I expect that the Deputy is referring to the document Poverty and Social Welfare prepared by the Conference of Religious in Ireland in advance of budget 2001, which criticised the use of the consistent poverty measure.
As the Deputy is aware, the national anti-poverty strategy set out a number of goals to be achieved over a ten year period from 1997 to 2007, including targets in relation to income adequacy. Chief among the strategy's objectives was a reduction in the numbers living in consistent poverty from 9% to 15% of the population, in 1994, to less than 5% to 10% of the population by the year 2007. The latest data available, in respect of 1998, shows that 6% to 8% of the population are living in consistent poverty, so we are well on our way to achieving our revised target of below 5% by 2004.

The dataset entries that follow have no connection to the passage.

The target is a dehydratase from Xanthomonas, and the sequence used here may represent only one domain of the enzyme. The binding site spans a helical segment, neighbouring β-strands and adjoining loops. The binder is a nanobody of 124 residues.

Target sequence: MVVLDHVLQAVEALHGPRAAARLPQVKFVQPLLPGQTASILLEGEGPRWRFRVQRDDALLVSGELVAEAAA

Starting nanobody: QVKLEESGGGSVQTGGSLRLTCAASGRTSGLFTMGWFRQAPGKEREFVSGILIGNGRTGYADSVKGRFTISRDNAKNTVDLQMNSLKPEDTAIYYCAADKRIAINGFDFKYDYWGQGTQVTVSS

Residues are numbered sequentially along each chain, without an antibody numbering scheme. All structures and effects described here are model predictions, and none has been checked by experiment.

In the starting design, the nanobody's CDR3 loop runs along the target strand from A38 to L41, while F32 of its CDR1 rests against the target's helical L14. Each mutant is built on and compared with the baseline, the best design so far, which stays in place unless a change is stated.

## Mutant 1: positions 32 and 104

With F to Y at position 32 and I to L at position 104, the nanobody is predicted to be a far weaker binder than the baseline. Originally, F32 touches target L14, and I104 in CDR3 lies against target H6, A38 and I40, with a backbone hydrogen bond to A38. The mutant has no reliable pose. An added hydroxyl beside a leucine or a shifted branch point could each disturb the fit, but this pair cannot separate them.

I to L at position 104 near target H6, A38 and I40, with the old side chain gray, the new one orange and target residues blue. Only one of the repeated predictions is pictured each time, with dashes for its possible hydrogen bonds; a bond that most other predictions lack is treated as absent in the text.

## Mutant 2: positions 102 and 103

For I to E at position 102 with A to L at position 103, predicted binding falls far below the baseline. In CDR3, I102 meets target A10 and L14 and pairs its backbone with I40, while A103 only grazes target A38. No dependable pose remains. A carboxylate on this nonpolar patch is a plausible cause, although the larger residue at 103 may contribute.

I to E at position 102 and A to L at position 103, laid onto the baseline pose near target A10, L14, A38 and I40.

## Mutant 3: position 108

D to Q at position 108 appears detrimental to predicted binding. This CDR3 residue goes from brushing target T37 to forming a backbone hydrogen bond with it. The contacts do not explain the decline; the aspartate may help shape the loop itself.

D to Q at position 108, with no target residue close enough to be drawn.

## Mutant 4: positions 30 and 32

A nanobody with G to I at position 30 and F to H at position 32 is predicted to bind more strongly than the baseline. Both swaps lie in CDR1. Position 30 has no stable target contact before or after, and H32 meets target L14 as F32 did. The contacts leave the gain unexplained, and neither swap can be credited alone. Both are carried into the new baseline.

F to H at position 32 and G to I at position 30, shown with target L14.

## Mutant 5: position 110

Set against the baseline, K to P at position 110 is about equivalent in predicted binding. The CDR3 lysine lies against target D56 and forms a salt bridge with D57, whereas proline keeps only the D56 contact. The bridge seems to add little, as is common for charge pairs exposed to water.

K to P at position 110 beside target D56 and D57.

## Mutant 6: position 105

There is no single best way to measure poverty. No one method can provide all the answers. The document referred to by the Deputy recognises that income alone does not tell the whole story concerning living standards and command over resources, and that it is necessary to look more broadly at a person's exclusion from the life of society because of lack of resources. This is particularly the case in trying to capture trends in poverty in a situation of very rapid growth in average incomes such as we are currently experiencing in this country. Direct measures of deprivation provide a valuable and complementary source of information in measuring poverty and assessing poverty trends.
The NAPS poverty target defines consistent poverty as being below 50% to 60% of average household income and experiencing enforced basic deprivation. This, as the Deputy will know, is based on independent research from the ESRI. Eight basic items were identified by the Economic and Social Research Institute in its 1987 household survey, e.g. two pairs of strong shoes, a warm waterproof coat etc. These items are selected by the respondents themselves as basic necessities but which they are unable to afford.
The Economic and Social Research Institute, supported by my Department, keeps the deprivation index under regular review to ensure that it remains relevant to people's perception of necessities. The indicators were most recently examined in June 1999 in relation to the 1997 living in Ireland survey and an examination in relation to the 1998 living in Ireland survey will be completed by the end of this year.